本発明は、静電潜像現像用トナーに関する。
一般に電子写真法、静電記録法等の画像形成方法においては、静電潜像担持体(感光体)の表面をコロナ放電等により帯電させた後、レーザー等により露光して静電潜像を形成し、この静電潜像をトナーで現像してトナー像を形成し、さらにこのトナー像を記録媒体に転写して高品質な画像を得ている。通常トナー像の形成に使用するトナーには熱可塑性樹脂等の結着樹脂に、着色剤、電荷制御剤、離型剤、磁性材料等を混合して混練、粉砕、分級を行い平均粒径5〜10μmのトナー粒子としたものが用いられる。そしてトナーに流動性を付与したり、トナーの帯電量の制御を行ったり、転写されずに感光体上に残留したトナーのクリーニング性を向上させたりする目的で、シリカや酸化チタン等の無機微粉末がトナーに外添されている。

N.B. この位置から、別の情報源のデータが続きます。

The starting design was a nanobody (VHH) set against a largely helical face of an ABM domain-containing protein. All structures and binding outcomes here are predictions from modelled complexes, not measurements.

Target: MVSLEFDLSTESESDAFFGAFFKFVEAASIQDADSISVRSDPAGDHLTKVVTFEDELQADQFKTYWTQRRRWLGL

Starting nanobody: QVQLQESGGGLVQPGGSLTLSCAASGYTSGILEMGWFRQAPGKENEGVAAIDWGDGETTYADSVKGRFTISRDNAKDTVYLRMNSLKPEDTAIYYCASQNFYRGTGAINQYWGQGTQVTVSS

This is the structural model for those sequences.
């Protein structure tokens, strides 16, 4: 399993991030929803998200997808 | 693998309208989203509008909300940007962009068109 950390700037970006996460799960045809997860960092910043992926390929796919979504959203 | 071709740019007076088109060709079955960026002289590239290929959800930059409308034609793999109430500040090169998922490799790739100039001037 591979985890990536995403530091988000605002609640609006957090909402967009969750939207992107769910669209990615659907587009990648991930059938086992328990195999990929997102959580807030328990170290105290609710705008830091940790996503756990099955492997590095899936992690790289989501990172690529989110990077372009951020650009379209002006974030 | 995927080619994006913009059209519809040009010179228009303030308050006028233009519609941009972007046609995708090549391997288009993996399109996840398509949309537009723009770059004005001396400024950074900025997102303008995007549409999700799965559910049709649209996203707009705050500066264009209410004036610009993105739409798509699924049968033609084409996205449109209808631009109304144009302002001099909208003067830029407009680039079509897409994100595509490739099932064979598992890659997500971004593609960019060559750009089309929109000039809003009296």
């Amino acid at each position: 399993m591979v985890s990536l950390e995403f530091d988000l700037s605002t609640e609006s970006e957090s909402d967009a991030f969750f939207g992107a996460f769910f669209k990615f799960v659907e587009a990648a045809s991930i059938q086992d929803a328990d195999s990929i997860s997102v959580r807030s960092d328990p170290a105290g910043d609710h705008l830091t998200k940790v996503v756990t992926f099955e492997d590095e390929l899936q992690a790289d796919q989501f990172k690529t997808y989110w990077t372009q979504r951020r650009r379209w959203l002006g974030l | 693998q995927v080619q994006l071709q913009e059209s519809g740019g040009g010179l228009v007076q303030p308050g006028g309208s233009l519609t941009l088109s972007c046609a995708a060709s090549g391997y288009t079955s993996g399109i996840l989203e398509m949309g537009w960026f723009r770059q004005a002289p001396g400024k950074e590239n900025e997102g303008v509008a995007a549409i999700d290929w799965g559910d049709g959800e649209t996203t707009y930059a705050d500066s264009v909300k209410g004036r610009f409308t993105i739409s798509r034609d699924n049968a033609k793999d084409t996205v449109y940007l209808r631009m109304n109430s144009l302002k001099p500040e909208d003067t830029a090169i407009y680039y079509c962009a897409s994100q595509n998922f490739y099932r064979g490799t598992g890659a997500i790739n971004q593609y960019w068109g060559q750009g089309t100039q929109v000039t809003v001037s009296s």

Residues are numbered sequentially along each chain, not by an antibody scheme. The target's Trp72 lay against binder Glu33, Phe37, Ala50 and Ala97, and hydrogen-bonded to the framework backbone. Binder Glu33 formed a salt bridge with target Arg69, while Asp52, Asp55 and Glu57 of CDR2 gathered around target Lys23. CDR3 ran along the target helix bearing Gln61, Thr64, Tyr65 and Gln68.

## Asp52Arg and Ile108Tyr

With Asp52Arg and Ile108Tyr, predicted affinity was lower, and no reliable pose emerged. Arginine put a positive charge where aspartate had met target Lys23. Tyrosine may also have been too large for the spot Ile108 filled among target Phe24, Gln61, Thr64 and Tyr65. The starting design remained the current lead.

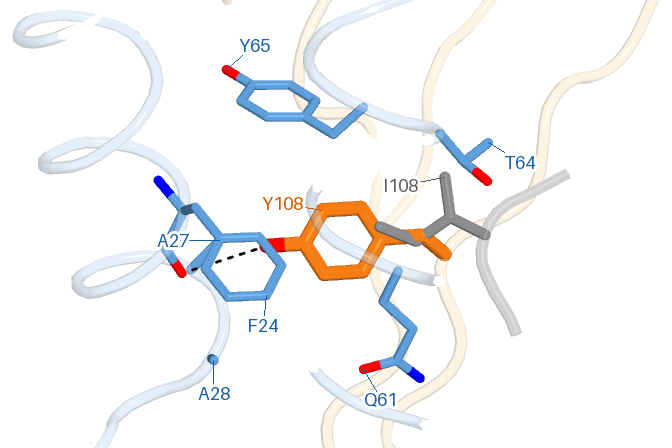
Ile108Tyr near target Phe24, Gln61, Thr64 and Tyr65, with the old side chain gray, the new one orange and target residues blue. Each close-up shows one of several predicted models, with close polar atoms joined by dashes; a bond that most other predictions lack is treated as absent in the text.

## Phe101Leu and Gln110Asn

近年、電子写真法用いる画像形成装置において、現像の高速化が進んでおり、短い現像時間でも良好な画像を形成できる現像性に優れたトナーが望まれている。高速の現像でも良好な画像を形成可能なトナーとしては、例えば、少なくとも結着樹脂、着色剤、及び樹脂微粒子を含有し、樹脂微粒子が粒子形状を保持した状態で存在しており、かつ画像解析装置で測定した樹脂微粒子による被覆率から求められるトナー表面の露出率が10〜60%であるトナーが提案されている(特許文献1)。
特開2007−079486号公報
しかし、特許文献1に記載のトナーは、水系で塩析により樹脂微粒子をトナー表面に付着させて製造しているために、樹脂微粒子のトナー表面に対する付着力は弱い。このため、特許文献1に記載のトナーは、印字率の低い印刷が長時間にわたって行われ、現像装置内でトナーが長時間撹拌されると、トナー表面の樹脂微粒子が剥離しやすく、優れた現像性を維持し難い問題がある。
本発明は、かかる事情に鑑みてなされたものであり、高速で現像を行っても良好な画像を形成でき、現像装置内でトナーが長時間撹拌される場合においても現像性が低下し難い静電潜像現像用トナーを提供することを目的とする。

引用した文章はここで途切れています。